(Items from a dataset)
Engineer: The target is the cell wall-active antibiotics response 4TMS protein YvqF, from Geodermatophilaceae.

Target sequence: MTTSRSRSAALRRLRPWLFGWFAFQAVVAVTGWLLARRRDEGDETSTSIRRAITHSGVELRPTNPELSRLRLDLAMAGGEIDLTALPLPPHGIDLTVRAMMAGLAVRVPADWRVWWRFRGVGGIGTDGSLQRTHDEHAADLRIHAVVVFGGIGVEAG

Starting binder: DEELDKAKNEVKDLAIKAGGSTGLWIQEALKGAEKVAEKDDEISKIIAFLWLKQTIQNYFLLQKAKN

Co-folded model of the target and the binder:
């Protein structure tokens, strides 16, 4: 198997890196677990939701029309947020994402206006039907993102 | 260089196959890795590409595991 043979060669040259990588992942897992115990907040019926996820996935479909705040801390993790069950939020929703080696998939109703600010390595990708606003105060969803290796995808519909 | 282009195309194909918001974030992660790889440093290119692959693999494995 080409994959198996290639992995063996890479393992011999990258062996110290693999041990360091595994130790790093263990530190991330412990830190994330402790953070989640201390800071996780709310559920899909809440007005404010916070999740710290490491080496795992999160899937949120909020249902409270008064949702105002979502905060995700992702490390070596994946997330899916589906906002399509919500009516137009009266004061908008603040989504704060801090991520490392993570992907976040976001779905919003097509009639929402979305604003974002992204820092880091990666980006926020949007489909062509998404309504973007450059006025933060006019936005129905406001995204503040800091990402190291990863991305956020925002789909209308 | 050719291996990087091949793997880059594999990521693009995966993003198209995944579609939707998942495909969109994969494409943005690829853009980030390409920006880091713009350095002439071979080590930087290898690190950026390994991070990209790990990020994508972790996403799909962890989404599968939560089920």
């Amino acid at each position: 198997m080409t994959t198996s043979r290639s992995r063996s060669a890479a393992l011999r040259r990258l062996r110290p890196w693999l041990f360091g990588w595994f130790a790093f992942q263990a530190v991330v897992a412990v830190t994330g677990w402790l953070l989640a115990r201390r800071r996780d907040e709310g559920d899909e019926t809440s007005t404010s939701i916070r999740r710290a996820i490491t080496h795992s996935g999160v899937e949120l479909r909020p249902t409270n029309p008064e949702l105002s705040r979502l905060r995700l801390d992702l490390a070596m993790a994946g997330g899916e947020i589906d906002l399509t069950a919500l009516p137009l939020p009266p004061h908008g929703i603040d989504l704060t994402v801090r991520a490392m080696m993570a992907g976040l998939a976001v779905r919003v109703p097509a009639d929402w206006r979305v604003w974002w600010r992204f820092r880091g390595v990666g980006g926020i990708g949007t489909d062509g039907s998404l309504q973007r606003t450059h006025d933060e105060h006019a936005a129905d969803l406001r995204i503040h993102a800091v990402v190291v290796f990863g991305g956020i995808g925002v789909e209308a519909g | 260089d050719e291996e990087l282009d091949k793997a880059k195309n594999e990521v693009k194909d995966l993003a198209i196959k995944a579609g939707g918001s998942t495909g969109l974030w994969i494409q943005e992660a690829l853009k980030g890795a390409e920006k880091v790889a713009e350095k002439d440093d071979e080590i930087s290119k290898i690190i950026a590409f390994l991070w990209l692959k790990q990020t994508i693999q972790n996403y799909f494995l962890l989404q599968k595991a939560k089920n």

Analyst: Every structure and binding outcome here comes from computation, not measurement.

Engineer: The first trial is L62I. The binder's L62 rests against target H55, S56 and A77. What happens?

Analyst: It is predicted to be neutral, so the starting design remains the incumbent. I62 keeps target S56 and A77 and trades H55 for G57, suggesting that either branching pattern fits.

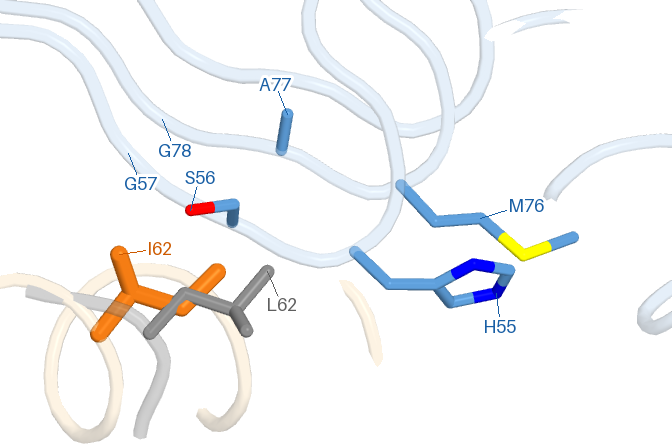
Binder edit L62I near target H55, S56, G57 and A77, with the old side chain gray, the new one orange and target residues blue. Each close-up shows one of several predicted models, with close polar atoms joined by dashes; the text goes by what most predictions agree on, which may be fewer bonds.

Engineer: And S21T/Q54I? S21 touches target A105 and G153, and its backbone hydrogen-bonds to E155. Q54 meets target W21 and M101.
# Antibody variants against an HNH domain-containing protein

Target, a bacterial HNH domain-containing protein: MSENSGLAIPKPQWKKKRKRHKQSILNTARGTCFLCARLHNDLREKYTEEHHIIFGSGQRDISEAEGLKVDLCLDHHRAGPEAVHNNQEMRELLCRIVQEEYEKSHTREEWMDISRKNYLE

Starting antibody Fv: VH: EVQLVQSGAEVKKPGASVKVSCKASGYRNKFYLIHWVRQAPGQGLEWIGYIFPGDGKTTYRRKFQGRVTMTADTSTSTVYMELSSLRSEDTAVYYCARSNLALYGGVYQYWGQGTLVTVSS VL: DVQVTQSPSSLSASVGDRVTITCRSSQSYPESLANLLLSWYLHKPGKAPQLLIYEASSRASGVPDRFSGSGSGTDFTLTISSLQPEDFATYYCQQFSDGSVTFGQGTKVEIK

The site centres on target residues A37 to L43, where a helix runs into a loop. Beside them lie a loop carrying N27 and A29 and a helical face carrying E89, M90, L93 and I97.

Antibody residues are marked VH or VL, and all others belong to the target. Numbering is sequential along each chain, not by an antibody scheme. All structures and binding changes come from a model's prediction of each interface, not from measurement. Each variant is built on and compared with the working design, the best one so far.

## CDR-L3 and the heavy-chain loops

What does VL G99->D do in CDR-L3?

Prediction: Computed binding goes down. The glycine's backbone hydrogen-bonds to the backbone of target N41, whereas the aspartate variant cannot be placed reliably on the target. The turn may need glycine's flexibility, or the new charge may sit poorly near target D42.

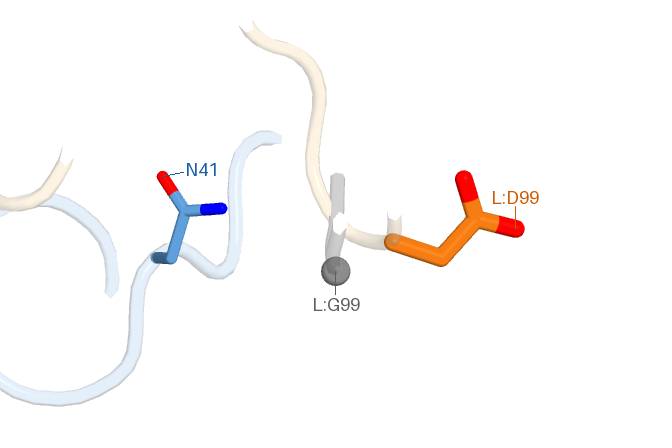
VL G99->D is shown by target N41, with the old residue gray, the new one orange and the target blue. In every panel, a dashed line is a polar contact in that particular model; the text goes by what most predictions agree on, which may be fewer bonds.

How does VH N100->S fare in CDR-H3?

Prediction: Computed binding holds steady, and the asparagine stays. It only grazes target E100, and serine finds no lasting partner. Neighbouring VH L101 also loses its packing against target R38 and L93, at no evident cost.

• **Task to complete**
All of the data above must be printed exactly, minus its pictures.

• **Answer box**
Engineer: The target is the cell wall-active antibiotics response 4TMS protein YvqF, from Geodermatophilaceae.

Target sequence: MTTSRSRSAALRRLRPWLFGWFAFQAVVAVTGWLLARRRDEGDETSTSIRRAITHSGVELRPTNPELSRLRLDLAMAGGEIDLTALPLPPHGIDLTVRAMMAGLAVRVPADWRVWWRFRGVGGIGTDGSLQRTHDEHAADLRIHAVVVFGGIGVEAG

Starting binder: DEELDKAKNEVKDLAIKAGGSTGLWIQEALKGAEKVAEKDDEISKIIAFLWLKQTIQNYFLLQKAKN

Co-folded model of the target and the binder:
């Protein structure tokens, strides 16, 4: 198997890196677990939701029309947020994402206006039907993102 | 260089196959890795590409595991 043979060669040259990588992942897992115990907040019926996820996935479909705040801390993790069950939020929703080696998939109703600010390595990708606003105060969803290796995808519909 | 282009195309194909918001974030992660790889440093290119692959693999494995 080409994959198996290639992995063996890479393992011999990258062996110290693999041990360091595994130790790093263990530190991330412990830190994330402790953070989640201390800071996780709310559920899909809440007005404010916070999740710290490491080496795992999160899937949120909020249902409270008064949702105002979502905060995700992702490390070596994946997330899916589906906002399509919500009516137009009266004061908008603040989504704060801090991520490392993570992907976040976001779905919003097509009639929402979305604003974002992204820092880091990666980006926020949007489909062509998404309504973007450059006025933060006019936005129905406001995204503040800091990402190291990863991305956020925002789909209308 | 050719291996990087091949793997880059594999990521693009995966993003198209995944579609939707998942495909969109994969494409943005690829853009980030390409920006880091713009350095002439071979080590930087290898690190950026390994991070990209790990990020994508972790996403799909962890989404599968939560089920």
């Amino acid at each position: 198997m080409t994959t198996s043979r290639s992995r063996s060669a890479a393992l011999r040259r990258l062996r110290p890196w693999l041990f360091g990588w595994f130790a790093f992942q263990a530190v991330v897992a412990v830190t994330g677990w402790l953070l989640a115990r201390r800071r996780d907040e709310g559920d899909e019926t809440s007005t404010s939701i916070r999740r710290a996820i490491t080496h795992s996935g999160v899937e949120l479909r909020p249902t409270n029309p008064e949702l105002s705040r979502l905060r995700l801390d992702l490390a070596m993790a994946g997330g899916e947020i589906d906002l399509t069950a919500l009516p137009l939020p009266p004061h908008g929703i603040d989504l704060t994402v801090r991520a490392m080696m993570a992907g976040l998939a976001v779905r919003v109703p097509a009639d929402w206006r979305v604003w974002w600010r992204f820092r880091g390595v990666g980006g926020i990708g949007t489909d062509g039907s998404l309504q973007r606003t450059h006025d933060e105060h006019a936005a129905d969803l406001r995204i503040h993102a800091v990402v190291v290796f990863g991305g956020i995808g925002v789909e209308a519909g | 260089d050719e291996e990087l282009d091949k793997a880059k195309n594999e990521v693009k194909d995966l993003a198209i196959k995944a579609g939707g918001s998942t495909g969109l974030w994969i494409q943005e992660a690829l853009k980030g890795a390409e920006k880091v790889a713009e350095k002439d440093d071979e080590i930087s290119k290898i690190i950026a590409f390994l991070w990209l692959k790990q990020t994508i693999q972790n996403y799909f494995l962890l989404q599968k595991a939560k089920n």

Analyst: Every structure and binding outcome here comes from computation, not measurement.

Engineer: The first trial is L62I. The binder's L62 rests against target H55, S56 and A77. What happens?

Analyst: It is predicted to be neutral, so the starting design remains the incumbent. I62 keeps target S56 and A77 and trades H55 for G57, suggesting that either branching pattern fits.

Binder edit L62I near target H55, S56, G57 and A77, with the old side chain gray, the new one orange and target residues blue. Each close-up shows one of several predicted models, with close polar atoms joined by dashes; the text goes by what most predictions agree on, which may be fewer bonds.

Engineer: And S21T/Q54I? S21 touches target A105 and G153, and its backbone hydrogen-bonds to E155. Q54 meets target W21 and M101.
# Antibody variants against an HNH domain-containing protein

Target, a bacterial HNH domain-containing protein: MSENSGLAIPKPQWKKKRKRHKQSILNTARGTCFLCARLHNDLREKYTEEHHIIFGSGQRDISEAEGLKVDLCLDHHRAGPEAVHNNQEMRELLCRIVQEEYEKSHTREEWMDISRKNYLE

Starting antibody Fv: VH: EVQLVQSGAEVKKPGASVKVSCKASGYRNKFYLIHWVRQAPGQGLEWIGYIFPGDGKTTYRRKFQGRVTMTADTSTSTVYMELSSLRSEDTAVYYCARSNLALYGGVYQYWGQGTLVTVSS VL: DVQVTQSPSSLSASVGDRVTITCRSSQSYPESLANLLLSWYLHKPGKAPQLLIYEASSRASGVPDRFSGSGSGTDFTLTISSLQPEDFATYYCQQFSDGSVTFGQGTKVEIK

The site centres on target residues A37 to L43, where a helix runs into a loop. Beside them lie a loop carrying N27 and A29 and a helical face carrying E89, M90, L93 and I97.

Antibody residues are marked VH or VL, and all others belong to the target. Numbering is sequential along each chain, not by an antibody scheme. All structures and binding changes come from a model's prediction of each interface, not from measurement. Each variant is built on and compared with the working design, the best one so far.

## CDR-L3 and the heavy-chain loops

What does VL G99->D do in CDR-L3?

Prediction: Computed binding goes down. The glycine's backbone hydrogen-bonds to the backbone of target N41, whereas the aspartate variant cannot be placed reliably on the target. The turn may need glycine's flexibility, or the new charge may sit poorly near target D42.

VL G99->D is shown by target N41, with the old residue gray, the new one orange and the target blue. In every panel, a dashed line is a polar contact in that particular model; the text goes by what most predictions agree on, which may be fewer bonds.

How does VH N100->S fare in CDR-H3?

Prediction: Computed binding holds steady, and the asparagine stays. It only grazes target E100, and serine finds no lasting partner. Neighbouring VH L101 also loses its packing against target R38 and L93, at no evident cost.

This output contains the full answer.